160 bin işçiyi kapsıyor dedik ama MESS’in sonucu hepimizi etkileyecek. O yüzden normal toplu iş sözleşmesi olarak görmemeliyiz. Hepimiz fabrikalarımızda ekonomik olarak ne hale geldiğimizi konuşuyoruz. Elimize geçen ücretin çoğu artan vergi dilimlerine gidiyor. Bir önceki seneyi bırakalım geçen ay alım gücümüzle bu ay arasında bile dağlar kadar fark var. TÜİK gerçekle alakası olmayan sözde enflasyon rakamları açıklıyor. Asıl rakamları gelip bize sorsunlar. Her gün artan fiyatlar karşısında ezildikçe eziliyoruz, zar zor yetiştirmeye çalıştığımız maaşlarla vergi öderken patronlar ne yapıyor? Dünya kadar vergi borçları silinip kârlarına kâr katıyorlar.
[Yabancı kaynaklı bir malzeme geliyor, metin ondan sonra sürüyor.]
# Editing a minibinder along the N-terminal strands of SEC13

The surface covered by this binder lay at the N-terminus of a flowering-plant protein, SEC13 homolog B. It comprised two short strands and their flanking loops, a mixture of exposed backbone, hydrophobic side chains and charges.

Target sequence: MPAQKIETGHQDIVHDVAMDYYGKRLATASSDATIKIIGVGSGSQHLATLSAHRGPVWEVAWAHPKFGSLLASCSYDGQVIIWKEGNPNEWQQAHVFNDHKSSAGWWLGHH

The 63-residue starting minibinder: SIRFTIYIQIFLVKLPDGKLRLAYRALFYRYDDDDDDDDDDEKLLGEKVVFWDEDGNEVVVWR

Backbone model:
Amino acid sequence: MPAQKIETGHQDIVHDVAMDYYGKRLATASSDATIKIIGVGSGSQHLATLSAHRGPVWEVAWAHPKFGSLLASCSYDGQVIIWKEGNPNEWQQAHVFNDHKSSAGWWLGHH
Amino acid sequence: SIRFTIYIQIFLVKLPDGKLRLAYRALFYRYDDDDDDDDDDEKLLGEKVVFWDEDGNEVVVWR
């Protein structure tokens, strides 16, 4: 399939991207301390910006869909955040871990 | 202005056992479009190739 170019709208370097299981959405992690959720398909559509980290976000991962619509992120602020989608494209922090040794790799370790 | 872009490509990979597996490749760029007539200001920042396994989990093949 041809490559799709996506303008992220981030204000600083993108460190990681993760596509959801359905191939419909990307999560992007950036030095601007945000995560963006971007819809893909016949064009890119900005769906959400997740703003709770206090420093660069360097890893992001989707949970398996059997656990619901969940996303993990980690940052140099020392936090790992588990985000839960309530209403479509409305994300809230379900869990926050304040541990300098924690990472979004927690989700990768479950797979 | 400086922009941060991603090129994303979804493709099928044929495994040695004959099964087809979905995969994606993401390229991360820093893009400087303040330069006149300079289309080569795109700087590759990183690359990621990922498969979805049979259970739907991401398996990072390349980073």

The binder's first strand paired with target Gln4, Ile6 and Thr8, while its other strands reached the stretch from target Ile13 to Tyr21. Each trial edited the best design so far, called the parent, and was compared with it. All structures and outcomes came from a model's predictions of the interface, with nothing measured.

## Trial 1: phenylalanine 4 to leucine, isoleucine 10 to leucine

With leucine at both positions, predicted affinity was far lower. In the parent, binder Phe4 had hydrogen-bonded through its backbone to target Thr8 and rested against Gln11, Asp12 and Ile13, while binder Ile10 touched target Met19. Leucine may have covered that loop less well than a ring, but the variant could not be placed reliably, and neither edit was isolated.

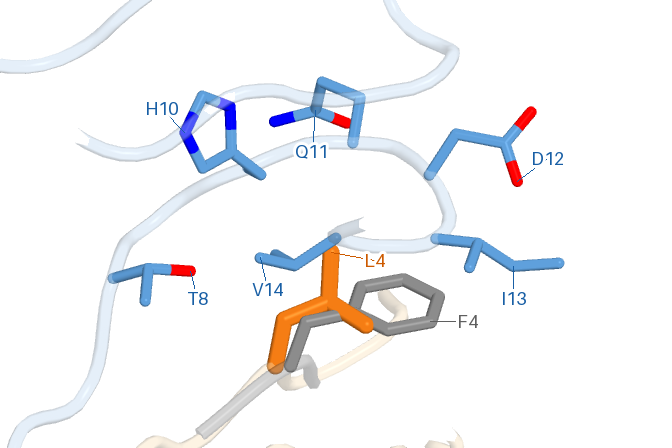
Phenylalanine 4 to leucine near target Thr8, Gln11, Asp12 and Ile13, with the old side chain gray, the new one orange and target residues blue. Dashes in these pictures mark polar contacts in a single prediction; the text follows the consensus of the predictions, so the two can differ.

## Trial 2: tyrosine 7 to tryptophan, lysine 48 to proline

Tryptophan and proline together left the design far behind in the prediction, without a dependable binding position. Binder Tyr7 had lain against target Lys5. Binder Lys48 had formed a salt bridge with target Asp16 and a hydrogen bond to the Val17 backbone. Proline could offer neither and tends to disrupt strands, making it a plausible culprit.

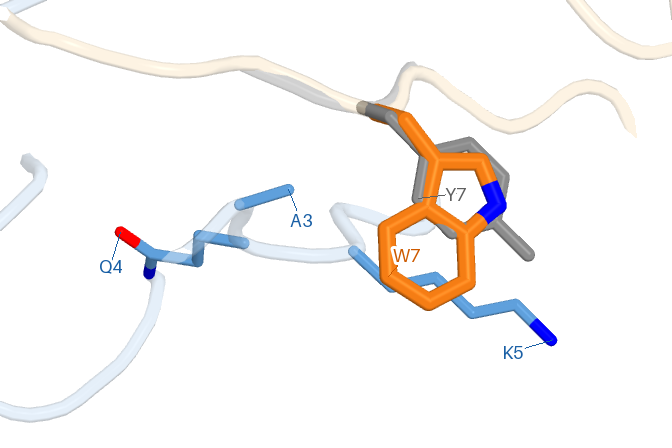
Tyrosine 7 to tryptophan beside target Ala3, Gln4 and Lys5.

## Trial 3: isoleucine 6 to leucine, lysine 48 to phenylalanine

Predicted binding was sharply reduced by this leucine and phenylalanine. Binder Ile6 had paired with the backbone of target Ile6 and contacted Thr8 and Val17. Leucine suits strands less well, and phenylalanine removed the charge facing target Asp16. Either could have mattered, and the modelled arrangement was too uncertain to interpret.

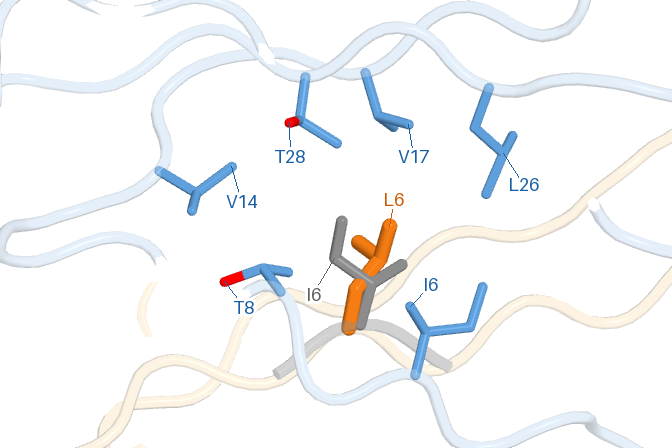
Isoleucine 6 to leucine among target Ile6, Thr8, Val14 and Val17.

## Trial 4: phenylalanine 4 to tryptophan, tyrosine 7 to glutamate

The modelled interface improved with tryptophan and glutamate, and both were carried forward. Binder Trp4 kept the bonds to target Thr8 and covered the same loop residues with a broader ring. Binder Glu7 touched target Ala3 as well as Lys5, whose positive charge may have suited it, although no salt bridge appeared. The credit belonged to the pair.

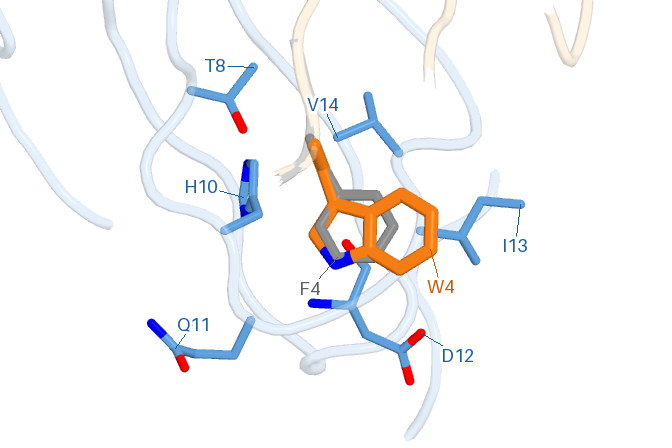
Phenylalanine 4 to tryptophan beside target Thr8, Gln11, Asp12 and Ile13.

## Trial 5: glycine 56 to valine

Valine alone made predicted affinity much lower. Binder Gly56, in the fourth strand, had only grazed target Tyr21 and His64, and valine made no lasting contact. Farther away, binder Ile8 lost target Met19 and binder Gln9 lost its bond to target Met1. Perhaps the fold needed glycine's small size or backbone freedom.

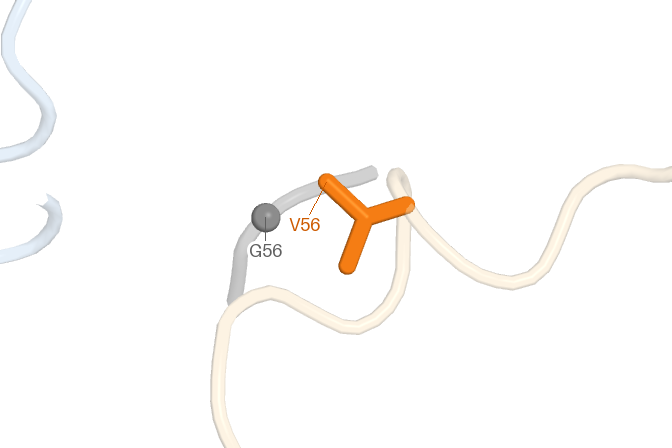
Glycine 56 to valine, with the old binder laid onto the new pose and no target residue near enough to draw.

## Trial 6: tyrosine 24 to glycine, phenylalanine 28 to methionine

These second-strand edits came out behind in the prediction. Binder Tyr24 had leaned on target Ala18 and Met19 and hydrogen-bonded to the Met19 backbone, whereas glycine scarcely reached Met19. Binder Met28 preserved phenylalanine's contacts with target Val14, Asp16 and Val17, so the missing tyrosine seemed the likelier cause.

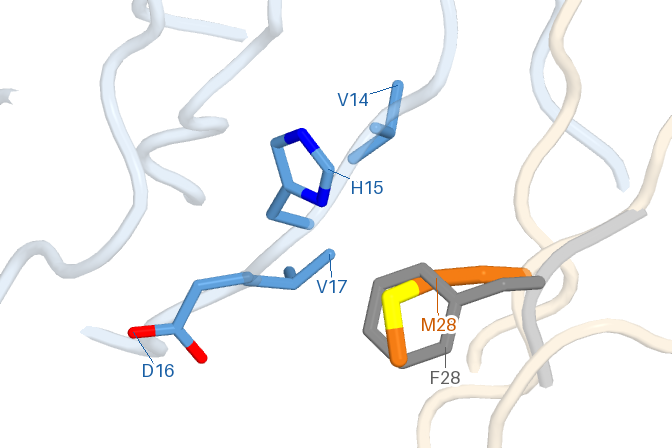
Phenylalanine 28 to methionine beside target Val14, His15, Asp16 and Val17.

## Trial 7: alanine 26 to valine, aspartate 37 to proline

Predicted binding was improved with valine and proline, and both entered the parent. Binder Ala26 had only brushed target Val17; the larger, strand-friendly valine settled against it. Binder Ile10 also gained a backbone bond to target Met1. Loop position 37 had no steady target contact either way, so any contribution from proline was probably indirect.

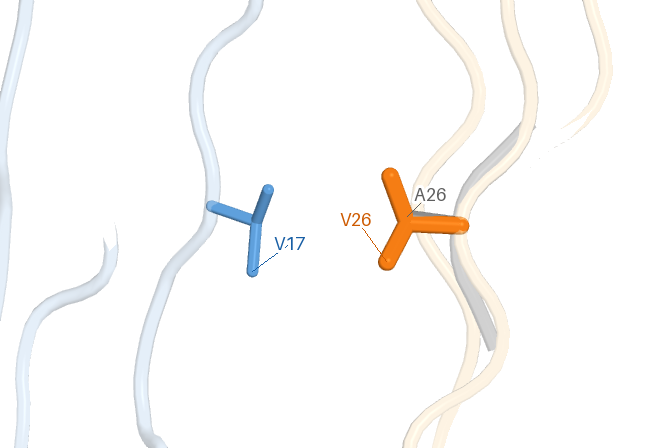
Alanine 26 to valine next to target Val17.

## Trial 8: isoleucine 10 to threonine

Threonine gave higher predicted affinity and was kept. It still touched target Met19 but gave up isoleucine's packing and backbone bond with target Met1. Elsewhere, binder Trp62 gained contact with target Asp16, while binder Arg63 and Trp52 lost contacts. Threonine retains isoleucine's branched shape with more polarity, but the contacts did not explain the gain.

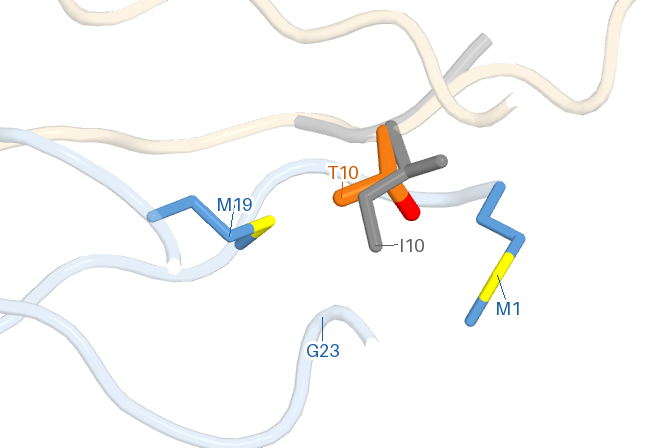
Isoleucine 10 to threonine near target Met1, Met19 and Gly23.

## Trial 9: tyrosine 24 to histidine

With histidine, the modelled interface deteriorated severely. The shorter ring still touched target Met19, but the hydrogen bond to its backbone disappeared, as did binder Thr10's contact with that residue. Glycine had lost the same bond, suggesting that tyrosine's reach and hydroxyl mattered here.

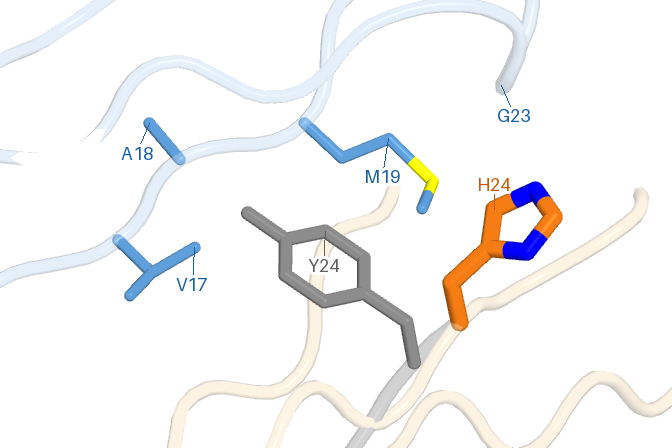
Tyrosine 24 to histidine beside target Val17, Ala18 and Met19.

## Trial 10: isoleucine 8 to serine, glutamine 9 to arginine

Birleşik Metal'in taslağında vergi diliminin %15'e sabitlenip kalanın patronlar tarafından ödenmesiyle ilgili bir maddesi var. Bundan dolayı bile Birleşik Metal'in taslağı ortak taslak olmalı ve tüm sendikalar tarafından sahip çıkılmalı. Hep birlikte kazanmak içinde mücadele etmeliyiz. 160 bin metal işçisinin kazanımları, işçi sınıfının kazanımları olacak.
Biliyoruz ki mücadeleyi bitirmek için grev yasaklarıyla gelecekler. Metal işçisi bu yasaklara alışkın. Nasıl ki 2025 yılını grev yasaklarını çöpe atarak ve o grevleri kazanarak başlattık, MESS’in getirecek olduğu yasakları da aynı şekilde ezip geçeceğiz. Çünkü biz işçilere hiçbir şey patronlar tarafından bahşedilmedi, altın tepside sunulmadı. Aldığımız her bir kuruşu mücadele ederek aldık. Yasakların karşısında, sermayenin karşısında örgütlülüğümüzle, birliğimizle aldık.
"İşgal grev direniş" sloganını omuz omuza meydanlarda hep birlikte söyleyerek mücadeleyi kazandık. MESS hepimizin savaşı ve verilecek mücadele tüm işçilerin mücadelesi olacaktır. Ayrı gayrı demeden birlik olarak mücadelemizi yükselteceğiz ve zafere ulaştıracağız.
Dilovası Esitaş’tan bir işçi

Patronların yalanlarına kanmayalım, birbirimize sahip çıkalım!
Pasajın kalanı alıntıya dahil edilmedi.